There is pain once the epidural is taken out.
Your pain management becomes oral, which means you have to stay on top of it. Request the pain meds, don’t try to be a hero. There was a moment when I felt fine, when my nurses got me out of bed to take a short walk across the room. It was mid-stride that the pain set in. I could neither walk nor sit because the pain was so intense. I could only stand there and cry, because everything hurt.
The pain meds will constipate you.
They will give you a stool softener to help you pass your first bowel movement. It hurts to even breathe so you can imagine what going poop is going to feel like, especially if you’re constipated from the pain meds. Drink lots of water prior to your delivery and eat fiber rich foods as well, to help prepare your body. This is probably good advice prior to any delivery, but especially C-sections. Continue to drink your water post-op in order to keep things moving- I wish I had. They wouldn’t let me eat solid food until I farted, or flatulated if you please. I was starving, having gone in early the day before, labored all day, not delivering via C-section until 12:21 am and not passing gas until late in the afternoon the following day. I definitely had a case of the mean hungries. I never wanted to fart so badly in my life.
Have a Boppy as part of your hospital bag.
I would think this would be ideal for vaginal deliveries as well, but for a C-section, it’s necessary. Nursing your baby can be uncomfortable because of your incision. Placing a Boppy around you allows you to protect your incision and prop the baby up while nursing. They will show you a couple of different holds, but I found the football hold to work best for me. This is where you hold the baby tucked like a football under your arm while they nurse. The Boppy helps hold them comfortably in this position.
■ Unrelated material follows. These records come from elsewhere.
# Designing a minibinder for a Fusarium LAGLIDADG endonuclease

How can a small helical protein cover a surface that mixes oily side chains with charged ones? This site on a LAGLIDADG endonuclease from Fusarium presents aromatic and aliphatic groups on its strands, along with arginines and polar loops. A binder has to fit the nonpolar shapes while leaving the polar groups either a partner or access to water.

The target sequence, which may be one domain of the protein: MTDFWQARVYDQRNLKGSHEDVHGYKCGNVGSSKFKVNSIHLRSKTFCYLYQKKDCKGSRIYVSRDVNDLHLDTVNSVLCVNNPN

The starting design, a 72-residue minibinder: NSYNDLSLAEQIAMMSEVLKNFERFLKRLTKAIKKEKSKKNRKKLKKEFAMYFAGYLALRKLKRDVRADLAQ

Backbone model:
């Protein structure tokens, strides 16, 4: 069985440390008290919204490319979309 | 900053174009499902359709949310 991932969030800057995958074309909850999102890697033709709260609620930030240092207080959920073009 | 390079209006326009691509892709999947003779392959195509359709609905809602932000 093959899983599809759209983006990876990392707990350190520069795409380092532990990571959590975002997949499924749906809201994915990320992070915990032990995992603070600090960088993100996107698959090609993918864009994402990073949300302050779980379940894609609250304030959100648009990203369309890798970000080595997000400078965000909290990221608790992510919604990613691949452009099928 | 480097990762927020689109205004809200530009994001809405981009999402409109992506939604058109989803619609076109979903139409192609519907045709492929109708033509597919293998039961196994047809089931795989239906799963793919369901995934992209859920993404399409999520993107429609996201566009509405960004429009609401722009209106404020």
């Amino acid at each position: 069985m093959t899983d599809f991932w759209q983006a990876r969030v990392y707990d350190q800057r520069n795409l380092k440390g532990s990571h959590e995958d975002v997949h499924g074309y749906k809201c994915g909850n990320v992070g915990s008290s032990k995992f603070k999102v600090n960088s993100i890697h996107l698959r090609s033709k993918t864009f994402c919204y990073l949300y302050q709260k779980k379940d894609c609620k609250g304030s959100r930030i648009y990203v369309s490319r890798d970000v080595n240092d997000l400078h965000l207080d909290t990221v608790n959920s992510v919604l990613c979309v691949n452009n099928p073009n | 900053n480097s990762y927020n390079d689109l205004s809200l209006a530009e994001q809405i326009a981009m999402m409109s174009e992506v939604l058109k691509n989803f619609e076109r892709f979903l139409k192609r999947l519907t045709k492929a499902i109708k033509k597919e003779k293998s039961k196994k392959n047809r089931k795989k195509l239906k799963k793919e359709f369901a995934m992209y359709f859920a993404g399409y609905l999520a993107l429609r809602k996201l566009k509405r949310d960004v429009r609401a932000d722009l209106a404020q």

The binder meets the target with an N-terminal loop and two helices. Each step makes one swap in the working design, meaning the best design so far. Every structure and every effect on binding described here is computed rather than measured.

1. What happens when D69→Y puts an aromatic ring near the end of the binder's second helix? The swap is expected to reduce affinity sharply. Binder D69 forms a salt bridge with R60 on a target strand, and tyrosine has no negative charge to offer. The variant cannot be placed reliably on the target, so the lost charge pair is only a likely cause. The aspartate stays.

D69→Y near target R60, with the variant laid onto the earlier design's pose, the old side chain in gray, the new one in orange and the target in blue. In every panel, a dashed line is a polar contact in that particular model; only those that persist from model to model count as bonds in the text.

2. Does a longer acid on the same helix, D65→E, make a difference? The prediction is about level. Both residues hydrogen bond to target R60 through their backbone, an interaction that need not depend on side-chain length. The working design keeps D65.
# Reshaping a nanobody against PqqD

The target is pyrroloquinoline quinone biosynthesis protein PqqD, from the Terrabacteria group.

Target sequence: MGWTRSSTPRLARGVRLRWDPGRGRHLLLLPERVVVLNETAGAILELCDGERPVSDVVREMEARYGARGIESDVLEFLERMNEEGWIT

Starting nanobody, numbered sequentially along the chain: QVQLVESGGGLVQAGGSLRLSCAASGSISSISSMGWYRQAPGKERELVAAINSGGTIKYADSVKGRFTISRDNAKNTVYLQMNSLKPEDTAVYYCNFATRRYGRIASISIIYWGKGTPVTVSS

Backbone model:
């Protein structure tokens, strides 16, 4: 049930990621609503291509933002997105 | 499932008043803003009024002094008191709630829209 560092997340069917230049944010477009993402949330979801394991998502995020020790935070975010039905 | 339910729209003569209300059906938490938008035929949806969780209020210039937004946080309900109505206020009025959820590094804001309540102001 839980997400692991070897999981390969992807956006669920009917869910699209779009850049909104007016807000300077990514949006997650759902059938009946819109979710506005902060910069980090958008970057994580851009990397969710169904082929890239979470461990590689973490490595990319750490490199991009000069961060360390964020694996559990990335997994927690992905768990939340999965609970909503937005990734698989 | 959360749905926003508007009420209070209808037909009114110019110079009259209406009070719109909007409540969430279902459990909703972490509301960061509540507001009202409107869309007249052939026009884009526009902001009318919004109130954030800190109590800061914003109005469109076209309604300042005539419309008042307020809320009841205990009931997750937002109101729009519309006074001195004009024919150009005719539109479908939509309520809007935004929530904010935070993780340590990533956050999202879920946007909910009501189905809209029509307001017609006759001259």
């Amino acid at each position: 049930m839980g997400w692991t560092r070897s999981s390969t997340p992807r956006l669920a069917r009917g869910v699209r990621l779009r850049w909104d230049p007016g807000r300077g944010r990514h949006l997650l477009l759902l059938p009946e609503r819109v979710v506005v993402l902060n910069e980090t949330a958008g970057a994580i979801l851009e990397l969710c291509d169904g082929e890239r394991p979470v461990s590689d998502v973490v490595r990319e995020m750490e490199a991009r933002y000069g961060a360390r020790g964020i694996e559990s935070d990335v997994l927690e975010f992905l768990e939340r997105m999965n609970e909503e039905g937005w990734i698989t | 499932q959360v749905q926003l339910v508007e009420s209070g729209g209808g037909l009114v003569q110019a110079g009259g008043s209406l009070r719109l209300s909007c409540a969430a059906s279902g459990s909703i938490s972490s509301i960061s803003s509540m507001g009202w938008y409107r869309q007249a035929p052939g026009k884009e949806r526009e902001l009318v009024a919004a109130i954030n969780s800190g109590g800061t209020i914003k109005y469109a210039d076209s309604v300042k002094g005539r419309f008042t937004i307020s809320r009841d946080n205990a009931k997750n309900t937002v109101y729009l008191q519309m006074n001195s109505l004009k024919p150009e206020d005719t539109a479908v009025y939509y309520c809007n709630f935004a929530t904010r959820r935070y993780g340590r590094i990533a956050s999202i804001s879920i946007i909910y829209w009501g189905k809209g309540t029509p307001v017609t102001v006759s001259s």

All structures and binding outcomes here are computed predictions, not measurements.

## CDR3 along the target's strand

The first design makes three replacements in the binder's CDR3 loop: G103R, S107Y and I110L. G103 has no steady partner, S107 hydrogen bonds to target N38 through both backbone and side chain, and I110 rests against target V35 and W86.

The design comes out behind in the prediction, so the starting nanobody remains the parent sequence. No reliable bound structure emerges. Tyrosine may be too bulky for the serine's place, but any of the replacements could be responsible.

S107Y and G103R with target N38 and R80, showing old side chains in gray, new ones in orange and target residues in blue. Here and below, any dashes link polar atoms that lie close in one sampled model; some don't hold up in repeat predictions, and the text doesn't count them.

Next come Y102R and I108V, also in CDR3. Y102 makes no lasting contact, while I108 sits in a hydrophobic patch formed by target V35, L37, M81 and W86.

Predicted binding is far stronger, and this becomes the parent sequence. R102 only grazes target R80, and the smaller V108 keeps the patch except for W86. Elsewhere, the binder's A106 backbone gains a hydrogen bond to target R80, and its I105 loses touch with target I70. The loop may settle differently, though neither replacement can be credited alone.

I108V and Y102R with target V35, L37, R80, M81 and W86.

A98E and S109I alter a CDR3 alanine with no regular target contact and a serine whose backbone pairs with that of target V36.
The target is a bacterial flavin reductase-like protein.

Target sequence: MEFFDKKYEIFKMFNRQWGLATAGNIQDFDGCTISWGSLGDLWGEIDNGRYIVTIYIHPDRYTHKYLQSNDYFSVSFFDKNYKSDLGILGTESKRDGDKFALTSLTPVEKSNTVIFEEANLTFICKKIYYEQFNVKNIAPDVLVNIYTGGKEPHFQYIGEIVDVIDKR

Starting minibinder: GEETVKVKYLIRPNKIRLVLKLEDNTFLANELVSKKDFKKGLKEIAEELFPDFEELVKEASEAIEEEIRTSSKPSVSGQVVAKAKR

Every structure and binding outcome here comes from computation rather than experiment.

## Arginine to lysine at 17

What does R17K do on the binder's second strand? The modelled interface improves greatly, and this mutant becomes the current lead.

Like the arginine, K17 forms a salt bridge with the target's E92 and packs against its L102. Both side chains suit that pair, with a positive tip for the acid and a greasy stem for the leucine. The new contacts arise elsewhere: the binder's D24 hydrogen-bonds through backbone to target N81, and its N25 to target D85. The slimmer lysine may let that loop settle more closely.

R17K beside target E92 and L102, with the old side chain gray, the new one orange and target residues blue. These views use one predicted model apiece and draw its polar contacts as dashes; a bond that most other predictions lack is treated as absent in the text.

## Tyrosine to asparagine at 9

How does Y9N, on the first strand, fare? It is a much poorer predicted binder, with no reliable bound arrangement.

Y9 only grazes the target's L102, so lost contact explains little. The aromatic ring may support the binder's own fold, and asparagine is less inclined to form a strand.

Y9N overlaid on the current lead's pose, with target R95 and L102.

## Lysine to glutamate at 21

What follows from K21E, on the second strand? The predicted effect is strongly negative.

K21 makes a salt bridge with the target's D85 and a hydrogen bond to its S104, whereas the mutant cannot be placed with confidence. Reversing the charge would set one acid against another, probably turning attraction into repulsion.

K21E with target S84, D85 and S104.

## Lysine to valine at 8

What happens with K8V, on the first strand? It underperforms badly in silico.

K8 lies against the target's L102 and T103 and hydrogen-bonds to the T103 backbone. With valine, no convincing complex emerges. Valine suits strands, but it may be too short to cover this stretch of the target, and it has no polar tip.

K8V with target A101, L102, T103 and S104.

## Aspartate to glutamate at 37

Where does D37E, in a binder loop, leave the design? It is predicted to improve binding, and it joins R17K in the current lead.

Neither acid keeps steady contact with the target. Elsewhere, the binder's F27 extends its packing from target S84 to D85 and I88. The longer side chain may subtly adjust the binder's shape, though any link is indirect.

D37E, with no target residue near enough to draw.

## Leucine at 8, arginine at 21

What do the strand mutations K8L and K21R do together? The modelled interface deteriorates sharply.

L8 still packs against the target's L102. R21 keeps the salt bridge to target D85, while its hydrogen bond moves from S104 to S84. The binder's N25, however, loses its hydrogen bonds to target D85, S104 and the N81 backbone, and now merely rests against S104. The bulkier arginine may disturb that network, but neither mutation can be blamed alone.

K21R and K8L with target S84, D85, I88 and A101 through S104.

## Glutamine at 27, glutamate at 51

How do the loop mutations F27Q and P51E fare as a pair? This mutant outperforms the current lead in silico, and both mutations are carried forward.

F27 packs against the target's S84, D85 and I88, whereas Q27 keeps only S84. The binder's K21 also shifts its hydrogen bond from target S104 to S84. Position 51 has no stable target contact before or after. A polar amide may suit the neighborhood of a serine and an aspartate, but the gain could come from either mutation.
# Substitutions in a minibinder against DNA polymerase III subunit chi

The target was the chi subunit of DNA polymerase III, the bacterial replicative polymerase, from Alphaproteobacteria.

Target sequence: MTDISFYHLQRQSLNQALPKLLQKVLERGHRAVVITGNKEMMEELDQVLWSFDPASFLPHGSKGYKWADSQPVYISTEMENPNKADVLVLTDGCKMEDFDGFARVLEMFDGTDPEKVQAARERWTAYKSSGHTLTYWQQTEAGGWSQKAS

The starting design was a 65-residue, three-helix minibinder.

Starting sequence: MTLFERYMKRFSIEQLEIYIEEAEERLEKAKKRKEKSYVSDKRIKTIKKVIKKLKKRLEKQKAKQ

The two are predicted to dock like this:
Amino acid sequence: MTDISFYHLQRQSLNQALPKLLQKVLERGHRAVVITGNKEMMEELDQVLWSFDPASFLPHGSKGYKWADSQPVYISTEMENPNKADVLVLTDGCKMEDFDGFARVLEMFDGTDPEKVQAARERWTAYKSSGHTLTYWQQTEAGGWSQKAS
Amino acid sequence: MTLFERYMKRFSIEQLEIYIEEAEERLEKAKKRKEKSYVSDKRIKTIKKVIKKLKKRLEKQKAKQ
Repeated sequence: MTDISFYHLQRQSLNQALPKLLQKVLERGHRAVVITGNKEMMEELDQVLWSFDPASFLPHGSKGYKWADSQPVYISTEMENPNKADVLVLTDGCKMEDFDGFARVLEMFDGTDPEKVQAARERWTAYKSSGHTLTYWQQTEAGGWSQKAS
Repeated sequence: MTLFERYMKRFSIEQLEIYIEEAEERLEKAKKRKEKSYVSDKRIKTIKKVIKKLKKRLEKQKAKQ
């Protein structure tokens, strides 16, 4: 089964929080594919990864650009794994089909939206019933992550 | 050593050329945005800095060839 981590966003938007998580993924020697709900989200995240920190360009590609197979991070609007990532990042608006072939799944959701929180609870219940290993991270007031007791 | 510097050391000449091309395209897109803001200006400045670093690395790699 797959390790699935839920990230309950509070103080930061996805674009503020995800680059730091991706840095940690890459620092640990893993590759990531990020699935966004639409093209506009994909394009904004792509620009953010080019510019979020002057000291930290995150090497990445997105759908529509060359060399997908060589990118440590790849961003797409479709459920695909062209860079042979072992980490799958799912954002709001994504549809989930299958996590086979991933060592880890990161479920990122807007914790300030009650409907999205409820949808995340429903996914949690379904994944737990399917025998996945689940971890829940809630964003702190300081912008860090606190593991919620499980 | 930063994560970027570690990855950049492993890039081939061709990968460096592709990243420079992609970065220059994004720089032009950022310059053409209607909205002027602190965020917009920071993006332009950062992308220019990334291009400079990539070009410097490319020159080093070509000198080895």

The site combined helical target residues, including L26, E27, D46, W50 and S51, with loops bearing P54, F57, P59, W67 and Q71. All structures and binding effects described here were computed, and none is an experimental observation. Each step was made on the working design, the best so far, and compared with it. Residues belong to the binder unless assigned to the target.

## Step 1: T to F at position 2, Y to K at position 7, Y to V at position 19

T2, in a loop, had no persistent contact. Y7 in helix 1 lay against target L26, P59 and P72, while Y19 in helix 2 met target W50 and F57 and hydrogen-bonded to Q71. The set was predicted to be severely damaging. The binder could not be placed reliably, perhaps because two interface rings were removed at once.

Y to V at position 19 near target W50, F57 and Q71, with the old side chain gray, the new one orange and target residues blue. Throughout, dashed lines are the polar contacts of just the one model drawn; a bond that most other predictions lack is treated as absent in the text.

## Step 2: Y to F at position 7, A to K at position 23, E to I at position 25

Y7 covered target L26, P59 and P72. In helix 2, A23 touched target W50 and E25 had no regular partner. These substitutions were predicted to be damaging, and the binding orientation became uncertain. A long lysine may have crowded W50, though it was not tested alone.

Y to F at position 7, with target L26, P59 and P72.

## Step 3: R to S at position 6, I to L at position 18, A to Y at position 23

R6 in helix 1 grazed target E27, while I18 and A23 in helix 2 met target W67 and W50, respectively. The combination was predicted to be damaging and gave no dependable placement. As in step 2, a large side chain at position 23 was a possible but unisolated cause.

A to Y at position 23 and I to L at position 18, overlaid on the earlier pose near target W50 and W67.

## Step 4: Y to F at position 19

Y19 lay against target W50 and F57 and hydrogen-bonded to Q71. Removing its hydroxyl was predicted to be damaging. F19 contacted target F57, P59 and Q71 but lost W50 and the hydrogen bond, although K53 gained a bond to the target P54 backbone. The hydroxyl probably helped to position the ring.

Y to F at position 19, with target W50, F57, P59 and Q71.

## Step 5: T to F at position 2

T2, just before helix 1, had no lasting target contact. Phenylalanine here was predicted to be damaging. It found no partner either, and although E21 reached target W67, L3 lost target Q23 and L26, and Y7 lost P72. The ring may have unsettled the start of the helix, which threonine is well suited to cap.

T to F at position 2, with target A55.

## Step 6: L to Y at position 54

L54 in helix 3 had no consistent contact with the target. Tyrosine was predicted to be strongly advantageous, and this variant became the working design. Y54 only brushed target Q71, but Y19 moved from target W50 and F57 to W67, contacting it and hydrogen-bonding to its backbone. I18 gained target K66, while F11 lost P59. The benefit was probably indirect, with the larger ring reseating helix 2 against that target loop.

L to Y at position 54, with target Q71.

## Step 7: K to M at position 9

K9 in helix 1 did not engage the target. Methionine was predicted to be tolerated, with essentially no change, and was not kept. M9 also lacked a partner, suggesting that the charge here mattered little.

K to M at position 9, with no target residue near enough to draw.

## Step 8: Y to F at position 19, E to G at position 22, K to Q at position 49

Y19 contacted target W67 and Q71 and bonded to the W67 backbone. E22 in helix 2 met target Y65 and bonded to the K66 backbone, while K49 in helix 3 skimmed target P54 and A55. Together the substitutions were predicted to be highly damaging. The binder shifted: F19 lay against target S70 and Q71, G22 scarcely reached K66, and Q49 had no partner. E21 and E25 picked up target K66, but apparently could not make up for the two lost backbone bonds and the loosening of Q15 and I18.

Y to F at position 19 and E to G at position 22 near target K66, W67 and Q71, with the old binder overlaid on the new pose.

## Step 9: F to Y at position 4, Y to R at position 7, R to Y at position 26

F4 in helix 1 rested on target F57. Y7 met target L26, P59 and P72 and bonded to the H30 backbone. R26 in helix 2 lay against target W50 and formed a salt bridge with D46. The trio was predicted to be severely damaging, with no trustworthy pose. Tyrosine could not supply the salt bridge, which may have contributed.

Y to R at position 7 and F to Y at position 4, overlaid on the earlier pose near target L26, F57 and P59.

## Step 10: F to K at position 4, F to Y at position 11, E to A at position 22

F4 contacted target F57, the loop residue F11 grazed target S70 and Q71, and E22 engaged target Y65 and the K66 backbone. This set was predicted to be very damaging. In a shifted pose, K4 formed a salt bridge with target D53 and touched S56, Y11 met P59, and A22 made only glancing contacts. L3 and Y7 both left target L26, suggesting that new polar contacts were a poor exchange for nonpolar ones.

The Boppy aslo helps for bracing. You will want to apply a little pressure to your incision when you cough, laugh or sneeze. It is quite painful to do so without the bracing. I learned that the hard way. With a Boppy permanently attached around your middle like a lifesaver, you are prepared for any eventuality.
Be prepared for the bleeding.
Yes, you will bleed even though you did not give birth vaginally. You will probably get these really cute mesh panties that they stuff with the most ginormous pad you’ve ever seen. Believe me, it will reach its saturation point. I bought the extra long overnight, thin, pads for recovery at home. The long thin pads also make great bandages to keep your incision from weeping on you pants and underwear once you’re home. Follow prescribed wound care protocol of course, but this worked well for me.
You cannot get up on your own for about 24 hrs.
Don’t even try. Your nurse will be getting you up and making you walk and you’ll hate them for it. You have to walk though and it’s for your own good, so be nice, say thank you and gut your way through it.
I found this link to a National Institute for Health website that has several link for various resources related to C-sections.
The important thing is to get through those first few days. Once you are discharged you will be caring for yourself and your baby. You will work out the kinks and get a routine that minimizes your discomfort. The healing process typically takes about 6 weeks, at which point you will have a follow up with your doctor and be released for full or appropriate activities based on your recovery.
Hopefully you get the delivery for which you planned, but I wish that I had planned for the possibility of a C-section. If you have been through a C-section, feel free to add any tips down in the comments.